_Task brief_. Your answer must be the exact lines below, starting with the line with "## Helix 4 and" and going on through the line with "I67H replaced a", both included, with no pictures.
[Opening Information section]
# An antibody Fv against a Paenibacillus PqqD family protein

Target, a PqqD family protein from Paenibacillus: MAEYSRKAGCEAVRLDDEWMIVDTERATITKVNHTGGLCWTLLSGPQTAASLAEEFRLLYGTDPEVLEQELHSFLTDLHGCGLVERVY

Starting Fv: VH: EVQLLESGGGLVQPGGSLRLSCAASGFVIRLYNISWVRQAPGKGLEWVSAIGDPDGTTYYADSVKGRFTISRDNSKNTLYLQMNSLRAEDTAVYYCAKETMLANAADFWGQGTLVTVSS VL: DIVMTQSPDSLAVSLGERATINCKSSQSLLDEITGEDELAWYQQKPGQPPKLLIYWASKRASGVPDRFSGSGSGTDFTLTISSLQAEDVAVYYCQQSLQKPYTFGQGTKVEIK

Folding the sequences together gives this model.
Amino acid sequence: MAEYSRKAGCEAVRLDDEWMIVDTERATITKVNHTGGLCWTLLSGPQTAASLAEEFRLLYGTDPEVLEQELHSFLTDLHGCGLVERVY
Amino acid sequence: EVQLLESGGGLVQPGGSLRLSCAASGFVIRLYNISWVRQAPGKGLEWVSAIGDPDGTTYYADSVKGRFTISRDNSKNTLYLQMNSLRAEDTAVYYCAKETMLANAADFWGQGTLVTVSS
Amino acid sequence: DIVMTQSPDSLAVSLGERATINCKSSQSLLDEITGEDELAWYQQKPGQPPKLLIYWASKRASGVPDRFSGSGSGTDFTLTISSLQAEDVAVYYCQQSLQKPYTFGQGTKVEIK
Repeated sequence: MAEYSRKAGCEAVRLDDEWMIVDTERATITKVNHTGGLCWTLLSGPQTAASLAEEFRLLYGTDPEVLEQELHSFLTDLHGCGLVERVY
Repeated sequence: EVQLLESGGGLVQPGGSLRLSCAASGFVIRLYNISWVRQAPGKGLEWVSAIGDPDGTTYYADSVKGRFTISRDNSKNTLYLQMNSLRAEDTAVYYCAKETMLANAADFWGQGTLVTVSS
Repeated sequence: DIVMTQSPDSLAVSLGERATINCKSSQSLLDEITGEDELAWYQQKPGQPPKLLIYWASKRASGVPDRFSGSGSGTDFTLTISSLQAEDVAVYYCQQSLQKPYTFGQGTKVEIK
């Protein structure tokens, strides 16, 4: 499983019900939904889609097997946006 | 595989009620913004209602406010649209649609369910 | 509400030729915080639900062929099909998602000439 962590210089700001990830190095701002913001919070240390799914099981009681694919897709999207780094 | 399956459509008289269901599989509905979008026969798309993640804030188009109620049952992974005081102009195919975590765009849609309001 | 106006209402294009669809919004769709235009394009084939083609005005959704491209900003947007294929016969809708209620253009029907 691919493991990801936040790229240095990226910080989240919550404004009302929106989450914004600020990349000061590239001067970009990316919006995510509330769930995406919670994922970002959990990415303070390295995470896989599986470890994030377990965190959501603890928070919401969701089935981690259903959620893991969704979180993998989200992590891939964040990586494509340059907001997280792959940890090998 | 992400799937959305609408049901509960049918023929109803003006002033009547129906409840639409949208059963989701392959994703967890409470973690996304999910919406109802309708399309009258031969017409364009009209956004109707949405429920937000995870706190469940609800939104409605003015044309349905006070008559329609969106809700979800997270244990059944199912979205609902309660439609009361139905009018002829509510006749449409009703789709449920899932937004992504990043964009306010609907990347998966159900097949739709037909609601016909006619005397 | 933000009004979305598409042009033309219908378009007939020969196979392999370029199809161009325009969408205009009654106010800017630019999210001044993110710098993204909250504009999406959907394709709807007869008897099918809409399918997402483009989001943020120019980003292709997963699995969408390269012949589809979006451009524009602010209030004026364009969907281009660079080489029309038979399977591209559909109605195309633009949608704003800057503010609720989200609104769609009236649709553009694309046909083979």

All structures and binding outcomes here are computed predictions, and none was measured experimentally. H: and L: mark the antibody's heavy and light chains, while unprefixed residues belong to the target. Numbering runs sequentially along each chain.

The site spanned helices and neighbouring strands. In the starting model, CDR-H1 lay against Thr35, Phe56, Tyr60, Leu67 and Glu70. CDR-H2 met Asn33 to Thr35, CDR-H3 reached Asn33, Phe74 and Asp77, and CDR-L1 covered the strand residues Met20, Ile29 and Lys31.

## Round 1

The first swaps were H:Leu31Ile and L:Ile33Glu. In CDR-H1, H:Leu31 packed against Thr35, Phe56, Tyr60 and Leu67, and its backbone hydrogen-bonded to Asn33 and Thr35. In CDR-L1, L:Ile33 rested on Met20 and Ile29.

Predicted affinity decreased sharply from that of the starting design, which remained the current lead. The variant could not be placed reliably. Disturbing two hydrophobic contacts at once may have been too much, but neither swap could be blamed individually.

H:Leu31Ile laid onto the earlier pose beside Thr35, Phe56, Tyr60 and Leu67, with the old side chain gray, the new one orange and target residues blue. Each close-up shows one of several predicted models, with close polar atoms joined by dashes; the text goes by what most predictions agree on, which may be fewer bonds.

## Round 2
[Closing Information section]
[Opening Information section]
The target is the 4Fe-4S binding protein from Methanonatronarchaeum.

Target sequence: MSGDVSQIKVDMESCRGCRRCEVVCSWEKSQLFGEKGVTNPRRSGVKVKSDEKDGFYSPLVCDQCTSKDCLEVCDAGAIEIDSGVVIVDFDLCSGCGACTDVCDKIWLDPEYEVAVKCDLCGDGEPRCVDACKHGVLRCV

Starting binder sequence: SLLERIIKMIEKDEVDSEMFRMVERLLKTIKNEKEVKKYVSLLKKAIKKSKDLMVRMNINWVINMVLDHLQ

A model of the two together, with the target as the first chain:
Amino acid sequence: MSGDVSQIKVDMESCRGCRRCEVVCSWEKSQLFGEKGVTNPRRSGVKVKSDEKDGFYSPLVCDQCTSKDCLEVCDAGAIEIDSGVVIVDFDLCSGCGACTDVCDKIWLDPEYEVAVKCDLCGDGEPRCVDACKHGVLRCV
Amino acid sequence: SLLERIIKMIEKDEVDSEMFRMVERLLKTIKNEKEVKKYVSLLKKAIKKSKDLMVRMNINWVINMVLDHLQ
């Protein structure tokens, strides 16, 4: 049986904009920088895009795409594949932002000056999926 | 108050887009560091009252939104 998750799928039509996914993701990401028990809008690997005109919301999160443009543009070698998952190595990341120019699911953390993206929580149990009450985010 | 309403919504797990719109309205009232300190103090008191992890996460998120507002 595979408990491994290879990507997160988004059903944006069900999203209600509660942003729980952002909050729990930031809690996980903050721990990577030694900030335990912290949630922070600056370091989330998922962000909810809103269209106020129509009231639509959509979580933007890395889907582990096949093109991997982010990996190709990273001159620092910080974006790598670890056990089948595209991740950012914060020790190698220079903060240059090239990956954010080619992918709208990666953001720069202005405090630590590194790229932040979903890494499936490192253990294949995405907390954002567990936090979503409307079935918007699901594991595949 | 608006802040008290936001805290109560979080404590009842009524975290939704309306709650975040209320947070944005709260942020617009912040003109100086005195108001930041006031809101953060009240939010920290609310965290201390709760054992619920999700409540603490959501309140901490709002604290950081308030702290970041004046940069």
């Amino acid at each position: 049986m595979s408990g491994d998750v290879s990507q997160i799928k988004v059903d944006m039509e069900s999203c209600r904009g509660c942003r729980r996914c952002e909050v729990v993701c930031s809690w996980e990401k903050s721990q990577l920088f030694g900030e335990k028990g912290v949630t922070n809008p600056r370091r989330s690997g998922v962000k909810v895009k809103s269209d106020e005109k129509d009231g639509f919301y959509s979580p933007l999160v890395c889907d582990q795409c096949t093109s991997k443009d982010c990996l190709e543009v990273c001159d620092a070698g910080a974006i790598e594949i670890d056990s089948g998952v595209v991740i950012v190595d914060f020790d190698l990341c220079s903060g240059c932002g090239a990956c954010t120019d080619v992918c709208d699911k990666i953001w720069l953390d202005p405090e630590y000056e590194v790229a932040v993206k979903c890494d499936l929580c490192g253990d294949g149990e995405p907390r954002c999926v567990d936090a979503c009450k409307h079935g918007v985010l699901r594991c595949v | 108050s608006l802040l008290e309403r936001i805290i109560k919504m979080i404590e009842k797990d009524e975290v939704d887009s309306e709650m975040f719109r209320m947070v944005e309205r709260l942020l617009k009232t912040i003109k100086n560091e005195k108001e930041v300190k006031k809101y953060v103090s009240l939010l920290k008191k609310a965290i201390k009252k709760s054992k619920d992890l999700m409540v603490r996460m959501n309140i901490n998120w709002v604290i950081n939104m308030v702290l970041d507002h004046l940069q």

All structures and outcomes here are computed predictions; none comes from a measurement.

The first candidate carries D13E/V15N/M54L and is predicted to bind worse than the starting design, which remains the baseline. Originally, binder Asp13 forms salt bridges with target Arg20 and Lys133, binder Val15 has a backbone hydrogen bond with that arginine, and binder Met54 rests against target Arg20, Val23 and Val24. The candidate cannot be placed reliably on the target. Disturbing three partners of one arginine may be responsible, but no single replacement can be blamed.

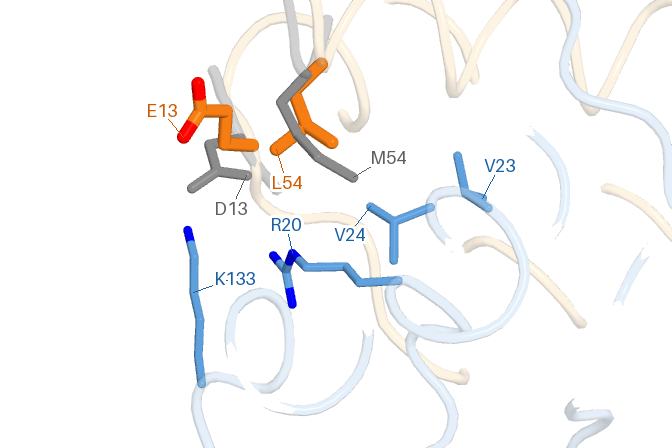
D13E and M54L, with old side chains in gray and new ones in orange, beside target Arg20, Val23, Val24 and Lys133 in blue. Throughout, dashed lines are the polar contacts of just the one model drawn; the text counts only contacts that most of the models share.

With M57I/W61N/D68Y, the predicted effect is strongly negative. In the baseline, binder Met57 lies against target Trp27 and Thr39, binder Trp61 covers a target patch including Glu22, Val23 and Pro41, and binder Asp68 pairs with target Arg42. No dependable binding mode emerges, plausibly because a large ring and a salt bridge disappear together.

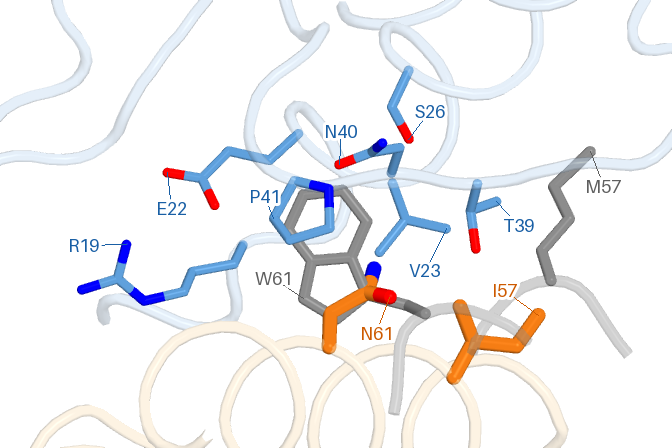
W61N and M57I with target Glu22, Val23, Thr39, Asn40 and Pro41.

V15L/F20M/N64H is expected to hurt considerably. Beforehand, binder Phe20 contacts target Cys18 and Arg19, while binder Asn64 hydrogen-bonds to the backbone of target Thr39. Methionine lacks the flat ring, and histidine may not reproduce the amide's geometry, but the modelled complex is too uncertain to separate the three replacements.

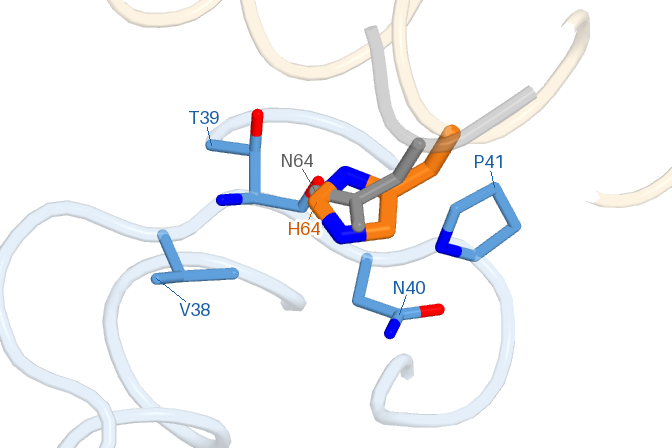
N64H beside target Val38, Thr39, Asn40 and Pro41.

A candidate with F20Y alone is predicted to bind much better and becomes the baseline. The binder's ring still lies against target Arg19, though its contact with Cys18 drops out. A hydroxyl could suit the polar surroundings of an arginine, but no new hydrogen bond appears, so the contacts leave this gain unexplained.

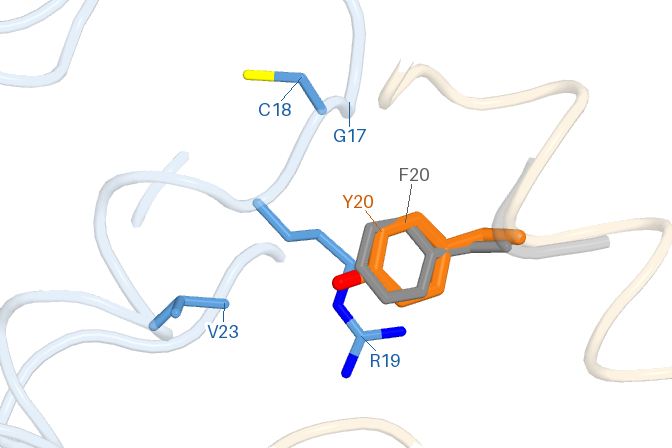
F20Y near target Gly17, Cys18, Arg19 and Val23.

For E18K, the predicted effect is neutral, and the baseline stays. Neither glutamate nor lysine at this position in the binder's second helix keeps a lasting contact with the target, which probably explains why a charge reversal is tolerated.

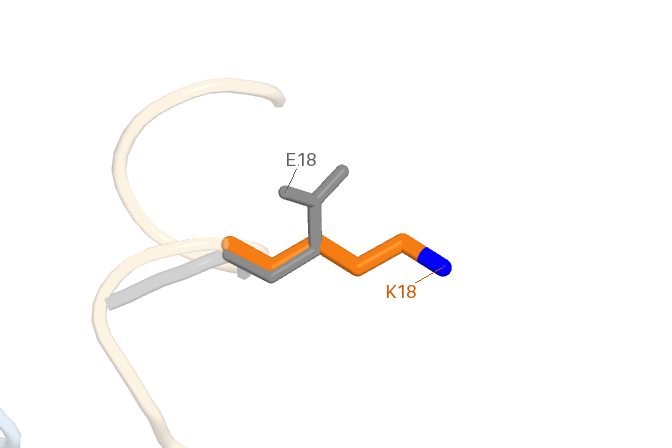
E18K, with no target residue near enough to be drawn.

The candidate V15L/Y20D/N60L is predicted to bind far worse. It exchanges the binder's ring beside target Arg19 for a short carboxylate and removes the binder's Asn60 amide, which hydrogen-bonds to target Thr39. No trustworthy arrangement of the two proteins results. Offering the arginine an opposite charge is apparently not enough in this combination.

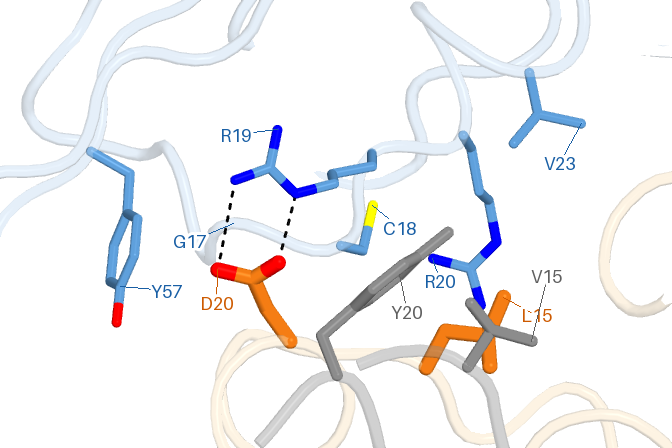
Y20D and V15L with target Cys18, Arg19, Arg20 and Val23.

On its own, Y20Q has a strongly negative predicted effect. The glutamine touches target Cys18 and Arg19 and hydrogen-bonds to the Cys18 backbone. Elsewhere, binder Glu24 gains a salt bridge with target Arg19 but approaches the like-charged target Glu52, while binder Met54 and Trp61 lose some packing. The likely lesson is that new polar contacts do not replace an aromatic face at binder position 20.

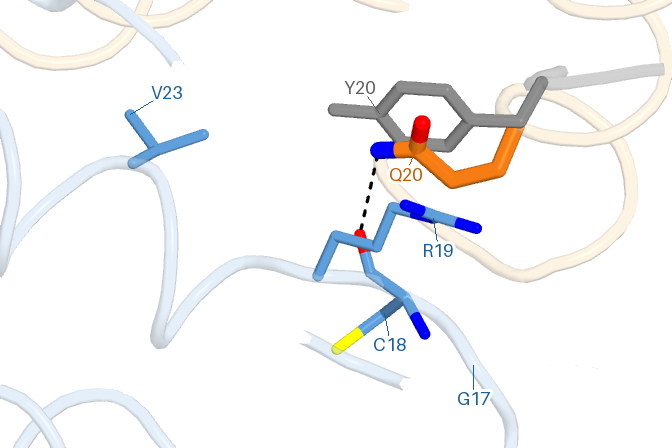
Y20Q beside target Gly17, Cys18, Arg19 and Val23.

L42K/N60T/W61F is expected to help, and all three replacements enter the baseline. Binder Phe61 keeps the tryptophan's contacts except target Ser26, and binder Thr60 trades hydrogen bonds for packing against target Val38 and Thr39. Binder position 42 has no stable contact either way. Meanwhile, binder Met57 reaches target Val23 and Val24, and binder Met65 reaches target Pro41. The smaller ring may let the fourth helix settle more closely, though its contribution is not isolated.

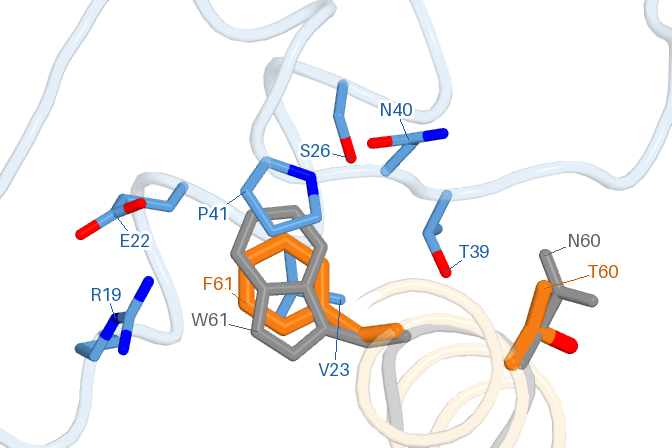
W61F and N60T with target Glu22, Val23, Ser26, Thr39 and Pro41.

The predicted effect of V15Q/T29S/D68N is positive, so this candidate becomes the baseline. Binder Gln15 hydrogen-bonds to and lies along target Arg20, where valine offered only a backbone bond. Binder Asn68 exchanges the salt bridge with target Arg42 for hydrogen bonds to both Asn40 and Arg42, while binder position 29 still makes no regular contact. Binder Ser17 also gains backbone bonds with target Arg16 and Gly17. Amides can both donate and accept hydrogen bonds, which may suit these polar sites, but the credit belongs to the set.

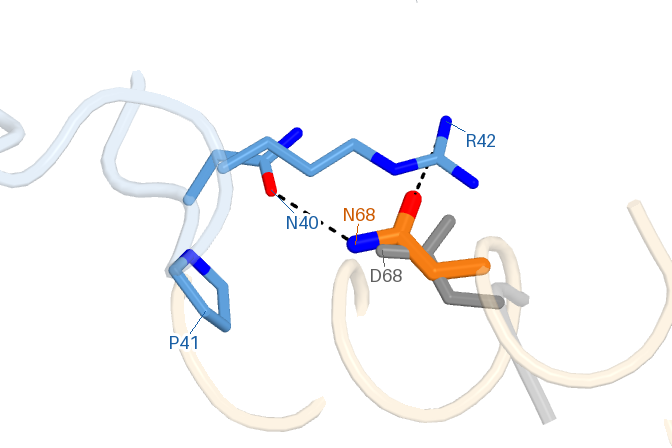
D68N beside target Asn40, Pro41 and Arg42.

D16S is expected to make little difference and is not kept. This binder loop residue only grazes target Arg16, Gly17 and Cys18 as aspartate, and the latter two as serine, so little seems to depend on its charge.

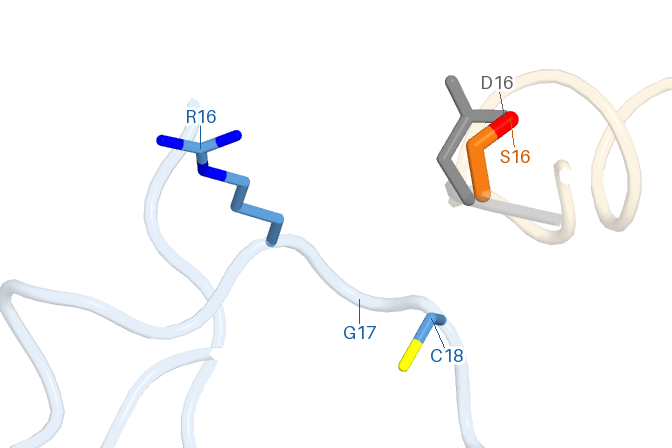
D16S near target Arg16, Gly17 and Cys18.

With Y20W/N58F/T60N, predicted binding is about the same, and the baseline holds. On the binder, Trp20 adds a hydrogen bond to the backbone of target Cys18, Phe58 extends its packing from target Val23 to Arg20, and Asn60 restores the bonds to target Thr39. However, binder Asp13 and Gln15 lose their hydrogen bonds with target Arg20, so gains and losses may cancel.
[Closing Information section]
[Opening Information section]
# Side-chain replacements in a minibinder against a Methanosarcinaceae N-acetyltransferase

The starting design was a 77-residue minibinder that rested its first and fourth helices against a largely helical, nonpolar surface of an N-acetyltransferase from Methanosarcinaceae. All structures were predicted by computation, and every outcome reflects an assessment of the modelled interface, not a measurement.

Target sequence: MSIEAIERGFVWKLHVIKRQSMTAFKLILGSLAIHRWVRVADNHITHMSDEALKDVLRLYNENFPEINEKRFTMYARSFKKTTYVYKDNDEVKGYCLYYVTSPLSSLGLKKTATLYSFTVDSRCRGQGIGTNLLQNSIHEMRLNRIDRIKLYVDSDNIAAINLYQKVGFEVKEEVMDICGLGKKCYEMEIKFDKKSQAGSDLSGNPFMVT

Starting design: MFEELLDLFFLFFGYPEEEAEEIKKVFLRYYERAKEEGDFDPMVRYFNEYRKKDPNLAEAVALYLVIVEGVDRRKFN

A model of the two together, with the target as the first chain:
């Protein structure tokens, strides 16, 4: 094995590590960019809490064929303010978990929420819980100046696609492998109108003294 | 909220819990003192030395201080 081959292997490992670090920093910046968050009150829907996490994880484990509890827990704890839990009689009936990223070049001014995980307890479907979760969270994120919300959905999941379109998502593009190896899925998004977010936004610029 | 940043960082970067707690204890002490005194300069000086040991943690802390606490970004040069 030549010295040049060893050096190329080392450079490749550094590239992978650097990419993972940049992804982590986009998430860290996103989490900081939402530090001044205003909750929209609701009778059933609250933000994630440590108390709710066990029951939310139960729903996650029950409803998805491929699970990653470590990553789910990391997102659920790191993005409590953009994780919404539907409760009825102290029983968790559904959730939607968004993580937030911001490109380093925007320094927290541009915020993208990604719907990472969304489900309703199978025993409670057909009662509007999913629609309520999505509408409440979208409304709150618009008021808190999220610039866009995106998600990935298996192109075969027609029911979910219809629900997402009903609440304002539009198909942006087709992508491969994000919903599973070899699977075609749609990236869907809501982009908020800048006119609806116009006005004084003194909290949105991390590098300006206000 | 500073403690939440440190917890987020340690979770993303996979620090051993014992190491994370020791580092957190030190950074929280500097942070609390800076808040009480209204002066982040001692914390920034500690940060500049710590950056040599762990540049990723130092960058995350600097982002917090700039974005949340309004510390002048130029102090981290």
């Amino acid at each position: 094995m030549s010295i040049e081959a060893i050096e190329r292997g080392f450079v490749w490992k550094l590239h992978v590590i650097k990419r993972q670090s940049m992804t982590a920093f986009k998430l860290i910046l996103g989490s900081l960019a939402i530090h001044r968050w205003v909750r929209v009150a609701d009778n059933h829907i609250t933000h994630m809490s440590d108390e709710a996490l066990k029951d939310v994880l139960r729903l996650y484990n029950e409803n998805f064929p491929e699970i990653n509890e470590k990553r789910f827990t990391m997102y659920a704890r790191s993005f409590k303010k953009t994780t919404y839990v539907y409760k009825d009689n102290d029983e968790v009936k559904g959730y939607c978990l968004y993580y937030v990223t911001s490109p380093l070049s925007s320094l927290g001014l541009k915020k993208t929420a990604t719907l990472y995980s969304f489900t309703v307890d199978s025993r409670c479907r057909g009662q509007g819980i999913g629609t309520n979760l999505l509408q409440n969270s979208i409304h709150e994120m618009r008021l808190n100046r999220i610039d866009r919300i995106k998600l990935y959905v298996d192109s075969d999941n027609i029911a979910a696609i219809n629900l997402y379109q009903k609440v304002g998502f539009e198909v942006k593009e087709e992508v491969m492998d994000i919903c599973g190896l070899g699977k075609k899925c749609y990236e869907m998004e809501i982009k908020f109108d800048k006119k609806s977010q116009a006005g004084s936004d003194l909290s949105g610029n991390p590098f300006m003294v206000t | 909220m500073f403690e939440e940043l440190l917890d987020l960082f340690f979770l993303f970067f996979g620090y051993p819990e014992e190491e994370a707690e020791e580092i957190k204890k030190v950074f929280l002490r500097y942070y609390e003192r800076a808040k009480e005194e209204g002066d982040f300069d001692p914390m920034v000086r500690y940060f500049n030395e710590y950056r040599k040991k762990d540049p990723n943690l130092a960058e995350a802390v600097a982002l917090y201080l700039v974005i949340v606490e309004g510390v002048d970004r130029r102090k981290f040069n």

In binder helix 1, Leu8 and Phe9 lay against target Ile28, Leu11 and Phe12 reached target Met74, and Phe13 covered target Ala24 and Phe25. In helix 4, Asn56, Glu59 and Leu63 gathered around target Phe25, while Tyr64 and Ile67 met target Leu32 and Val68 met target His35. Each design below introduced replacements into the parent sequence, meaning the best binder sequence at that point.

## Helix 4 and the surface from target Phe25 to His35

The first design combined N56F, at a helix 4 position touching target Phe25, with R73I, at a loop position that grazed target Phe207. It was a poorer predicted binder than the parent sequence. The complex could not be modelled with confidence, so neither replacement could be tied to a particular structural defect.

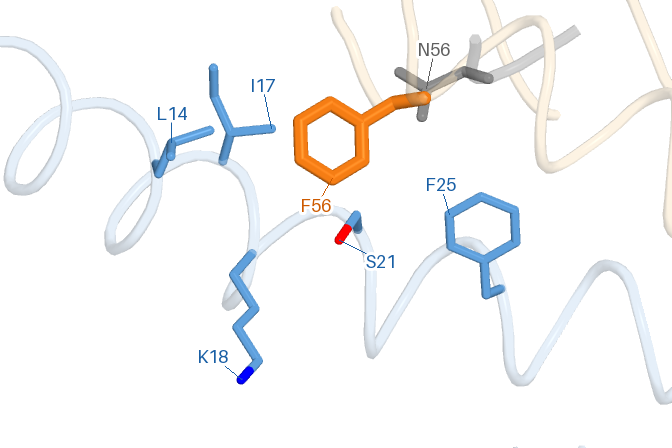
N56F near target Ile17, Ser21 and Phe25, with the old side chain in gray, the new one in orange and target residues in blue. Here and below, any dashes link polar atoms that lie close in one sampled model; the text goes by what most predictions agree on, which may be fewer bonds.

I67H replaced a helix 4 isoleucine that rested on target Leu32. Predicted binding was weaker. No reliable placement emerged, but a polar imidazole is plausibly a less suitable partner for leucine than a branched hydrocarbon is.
[Closing Information section]
_Expected answer_.
## Helix 4 and the surface from target Phe25 to His35

The first design combined N56F, at a helix 4 position touching target Phe25, with R73I, at a loop position that grazed target Phe207. It was a poorer predicted binder than the parent sequence. The complex could not be modelled with confidence, so neither replacement could be tied to a particular structural defect.

N56F near target Ile17, Ser21 and Phe25, with the old side chain in gray, the new one in orange and target residues in blue. Here and below, any dashes link polar atoms that lie close in one sampled model; the text goes by what most predictions agree on, which may be fewer bonds.

I67H replaced a helix 4 isoleucine that rested on target Leu32. Predicted binding was weaker. No reliable placement emerged, but a polar imidazole is plausibly a less suitable partner for leucine than a branched hydrocarbon is.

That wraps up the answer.